With a muttered word the orderly took them to the far end of the corridor and showed them a big, old fashioned bathroom where they all took turns to wash. He then escorted them back to the main hall on the first floor of the castle and threw open another door next to that of the General's office.
Kuporovitch was there standing with his back to a big fire of logs. Another orderly was laying a mahogany table for five people. Moving over to a’ sideboard the General poured out five glasses of vodka.
The fiery spirit made Angela choke but Gregory took his down in one gulp, as he knew he was expected to do, and was poured a second ration as they sat down to table where, to start off with, they were given helpings of caviar which would have cost a pound a portion in London.
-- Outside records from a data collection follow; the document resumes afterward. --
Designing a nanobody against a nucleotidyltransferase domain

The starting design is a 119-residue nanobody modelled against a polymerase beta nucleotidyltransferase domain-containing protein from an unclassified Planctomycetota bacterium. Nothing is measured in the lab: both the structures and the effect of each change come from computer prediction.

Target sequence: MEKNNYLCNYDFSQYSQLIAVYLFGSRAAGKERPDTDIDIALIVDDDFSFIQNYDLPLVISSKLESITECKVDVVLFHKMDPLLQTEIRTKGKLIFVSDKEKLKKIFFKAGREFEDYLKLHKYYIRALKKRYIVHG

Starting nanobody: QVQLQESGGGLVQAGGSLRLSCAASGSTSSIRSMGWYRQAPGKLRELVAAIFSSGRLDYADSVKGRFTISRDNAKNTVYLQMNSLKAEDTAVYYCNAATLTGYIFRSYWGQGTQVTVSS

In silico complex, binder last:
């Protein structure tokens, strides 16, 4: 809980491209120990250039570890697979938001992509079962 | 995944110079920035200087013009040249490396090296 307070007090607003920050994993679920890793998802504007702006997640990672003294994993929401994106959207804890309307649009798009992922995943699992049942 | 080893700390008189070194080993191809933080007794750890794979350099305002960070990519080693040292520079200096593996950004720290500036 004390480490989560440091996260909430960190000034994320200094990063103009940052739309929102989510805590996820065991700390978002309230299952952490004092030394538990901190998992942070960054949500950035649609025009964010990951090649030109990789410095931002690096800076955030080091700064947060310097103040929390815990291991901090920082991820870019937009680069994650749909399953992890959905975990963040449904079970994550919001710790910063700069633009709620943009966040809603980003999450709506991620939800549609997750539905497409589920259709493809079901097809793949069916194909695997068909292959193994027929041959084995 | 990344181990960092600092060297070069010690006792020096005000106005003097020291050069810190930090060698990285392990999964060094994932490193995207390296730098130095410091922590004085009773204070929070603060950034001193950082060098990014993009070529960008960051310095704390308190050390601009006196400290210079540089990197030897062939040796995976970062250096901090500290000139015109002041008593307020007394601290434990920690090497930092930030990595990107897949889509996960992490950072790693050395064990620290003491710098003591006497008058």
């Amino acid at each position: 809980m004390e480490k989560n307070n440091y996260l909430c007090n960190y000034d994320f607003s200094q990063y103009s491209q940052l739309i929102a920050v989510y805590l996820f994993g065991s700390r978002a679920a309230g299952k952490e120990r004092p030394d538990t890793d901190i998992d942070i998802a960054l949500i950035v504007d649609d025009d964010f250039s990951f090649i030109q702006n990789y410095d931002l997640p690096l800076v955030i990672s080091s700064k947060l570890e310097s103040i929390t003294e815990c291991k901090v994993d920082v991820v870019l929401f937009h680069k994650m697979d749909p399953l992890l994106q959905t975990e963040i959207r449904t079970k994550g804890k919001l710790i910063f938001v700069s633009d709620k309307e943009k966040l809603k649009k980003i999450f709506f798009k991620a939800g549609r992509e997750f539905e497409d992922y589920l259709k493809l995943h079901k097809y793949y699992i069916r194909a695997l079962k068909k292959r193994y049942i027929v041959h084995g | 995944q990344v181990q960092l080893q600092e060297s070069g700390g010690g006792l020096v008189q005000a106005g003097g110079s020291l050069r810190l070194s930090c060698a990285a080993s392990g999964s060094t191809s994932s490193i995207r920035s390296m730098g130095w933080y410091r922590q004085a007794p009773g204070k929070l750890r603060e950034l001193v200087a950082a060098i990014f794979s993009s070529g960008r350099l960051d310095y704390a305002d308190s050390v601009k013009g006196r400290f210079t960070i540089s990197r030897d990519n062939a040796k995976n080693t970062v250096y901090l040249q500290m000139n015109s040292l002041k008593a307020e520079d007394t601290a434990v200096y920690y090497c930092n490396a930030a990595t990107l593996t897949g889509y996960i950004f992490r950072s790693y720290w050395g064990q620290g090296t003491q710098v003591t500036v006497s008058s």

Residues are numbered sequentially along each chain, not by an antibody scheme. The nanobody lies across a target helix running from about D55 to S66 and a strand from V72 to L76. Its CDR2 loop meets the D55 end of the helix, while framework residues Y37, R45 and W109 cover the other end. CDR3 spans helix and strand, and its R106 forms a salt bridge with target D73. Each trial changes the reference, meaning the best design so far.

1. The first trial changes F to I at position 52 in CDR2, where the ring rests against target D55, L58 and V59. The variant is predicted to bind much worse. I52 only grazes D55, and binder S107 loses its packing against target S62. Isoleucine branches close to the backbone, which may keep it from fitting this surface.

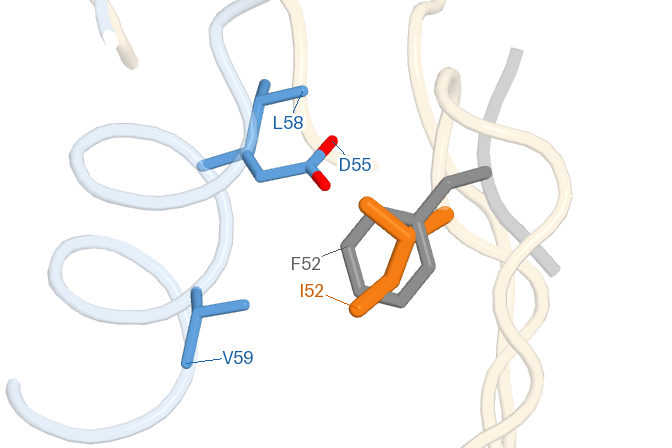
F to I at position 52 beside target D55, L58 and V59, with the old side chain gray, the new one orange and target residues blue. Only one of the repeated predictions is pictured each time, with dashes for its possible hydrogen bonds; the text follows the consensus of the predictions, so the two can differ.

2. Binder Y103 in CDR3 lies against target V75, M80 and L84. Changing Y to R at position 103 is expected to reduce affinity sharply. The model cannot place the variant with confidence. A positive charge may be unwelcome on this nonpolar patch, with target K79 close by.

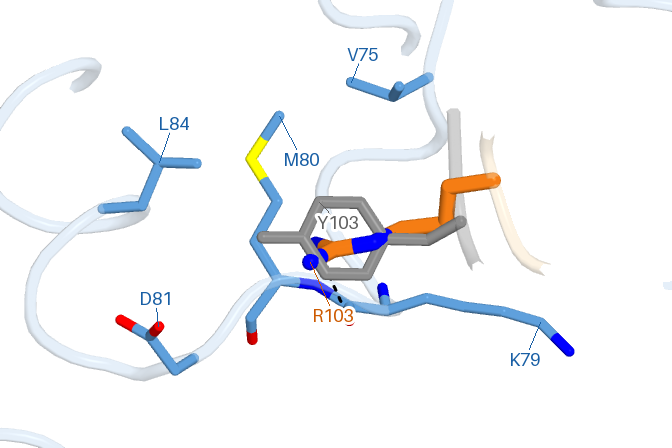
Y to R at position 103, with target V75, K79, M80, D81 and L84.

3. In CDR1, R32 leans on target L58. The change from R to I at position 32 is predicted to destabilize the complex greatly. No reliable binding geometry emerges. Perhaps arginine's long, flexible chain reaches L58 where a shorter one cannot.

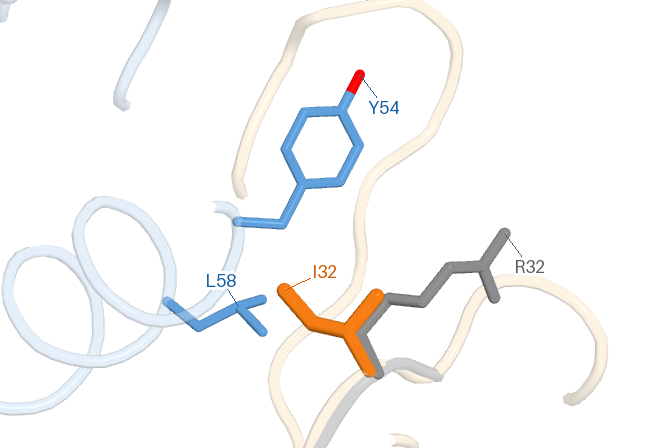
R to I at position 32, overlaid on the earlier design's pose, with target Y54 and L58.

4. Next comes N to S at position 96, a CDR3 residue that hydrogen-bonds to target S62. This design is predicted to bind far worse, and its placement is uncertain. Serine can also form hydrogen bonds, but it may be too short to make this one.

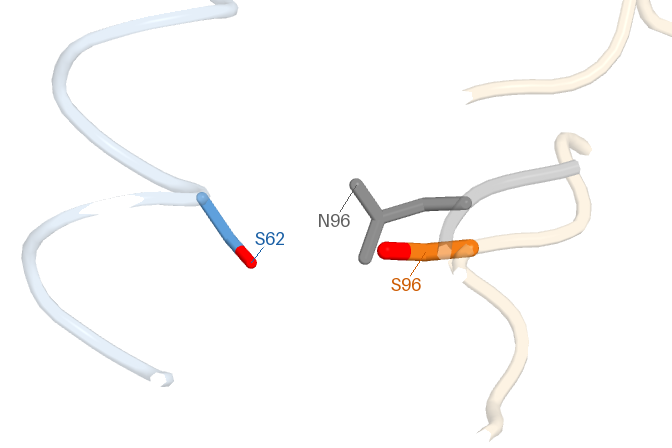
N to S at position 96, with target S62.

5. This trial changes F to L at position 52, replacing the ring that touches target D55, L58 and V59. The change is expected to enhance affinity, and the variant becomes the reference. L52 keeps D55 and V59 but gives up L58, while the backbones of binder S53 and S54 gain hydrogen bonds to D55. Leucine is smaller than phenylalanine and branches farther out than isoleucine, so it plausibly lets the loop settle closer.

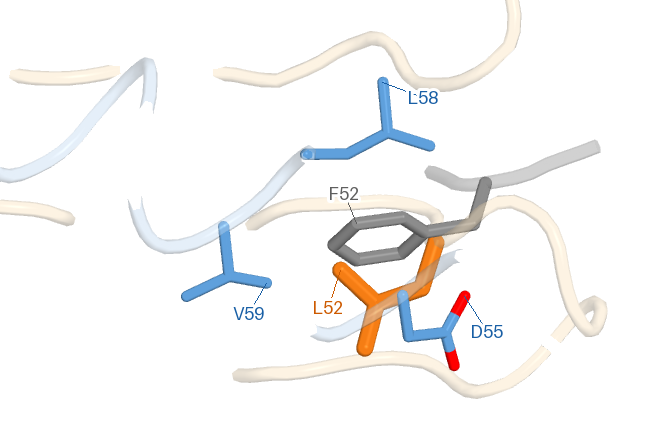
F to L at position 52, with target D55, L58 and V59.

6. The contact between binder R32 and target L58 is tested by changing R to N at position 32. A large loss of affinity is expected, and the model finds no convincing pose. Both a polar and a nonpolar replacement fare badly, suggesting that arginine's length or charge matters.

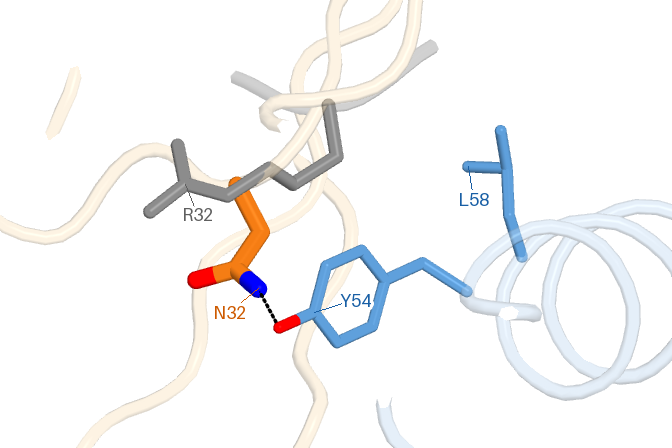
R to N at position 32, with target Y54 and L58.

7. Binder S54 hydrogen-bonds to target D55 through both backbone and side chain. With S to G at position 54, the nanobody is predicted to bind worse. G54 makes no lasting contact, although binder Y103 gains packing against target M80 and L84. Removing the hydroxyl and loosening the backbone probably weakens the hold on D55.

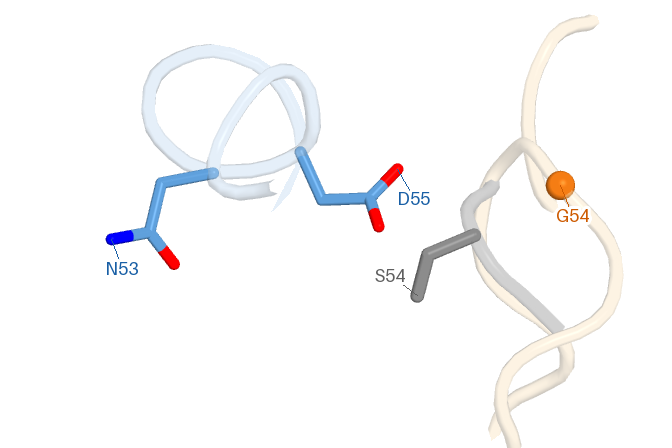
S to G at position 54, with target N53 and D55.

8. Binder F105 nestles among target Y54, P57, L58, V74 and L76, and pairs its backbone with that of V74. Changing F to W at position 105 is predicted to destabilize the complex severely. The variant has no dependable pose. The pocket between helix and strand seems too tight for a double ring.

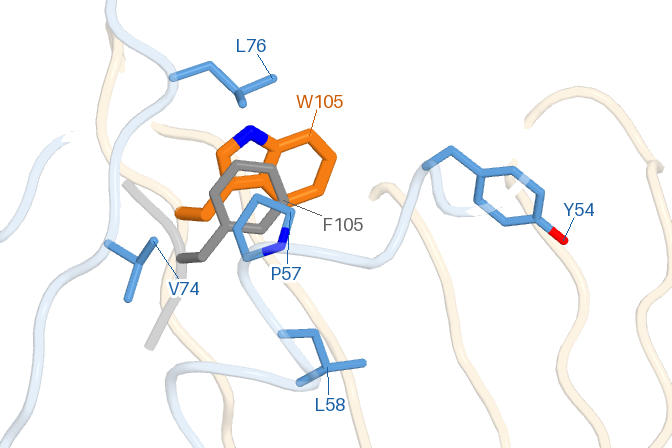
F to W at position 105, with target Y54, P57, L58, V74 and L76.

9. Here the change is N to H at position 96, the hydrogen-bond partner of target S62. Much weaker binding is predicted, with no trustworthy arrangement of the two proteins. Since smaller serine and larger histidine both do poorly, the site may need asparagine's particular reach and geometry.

It was their first opportunity for nearly two months to learn anything of the progress of the war and the General spoke quite freely about it when they questioned him.
The Finns had put up a much stronger resistance than had been expected. It seemed that the Soviet Political Commissars had been grossly misinformed. They had believed that they had only to create a Finnish Communist Government under Kuusinen for the Finnish workers to arise and revolt against the brigand, Mannerheim; but that had not proved the case at all. Instead of a walkover the war was proving an expensive business for the Soviet. The early attacks on the Mannerheim Line had failed completely so many more troops had been brought up and another onslaught launched between January the 22nd and 28th; but that had failed also. It had not been until a third great offensive, at the end of the first week in February, that the line had even been dented at its coastal extremity to the south and the Finns were still holding their first line positions in the north, at Taipale, where the line ended on Lake Ladvga.
The Soviet attacks had proved equally disastrous against the Finnish waistline further north and owing to the incredibly bad communications several Russian divisions had been very badly mauled. The General attributed these reverses to the fact that, against the advice of the military commanders, the politicals had insisted that second rate troops were quite good enough to use in the easy victory they anticipated over Finland; but he said he thought that things would be different now as Marshal Budenny had brought some of his crack divisions up to be employed on the Karelian Isthmus, and the Russian War Lord, Marshal Voroshilov, had taken command of operations there in person.
As a dish of venison was served they passed to the war between Germany and England and France; but about this the General had little to tell. He said that all over Europe it had proved the severest winter for the best part of a century. Even England was reported to have been under snow for several weeks at a stretch and Central Europe had been entirely frozen up; which probably accounted for the continued delay in the launching of the threatened Nazi Blitzkrieg.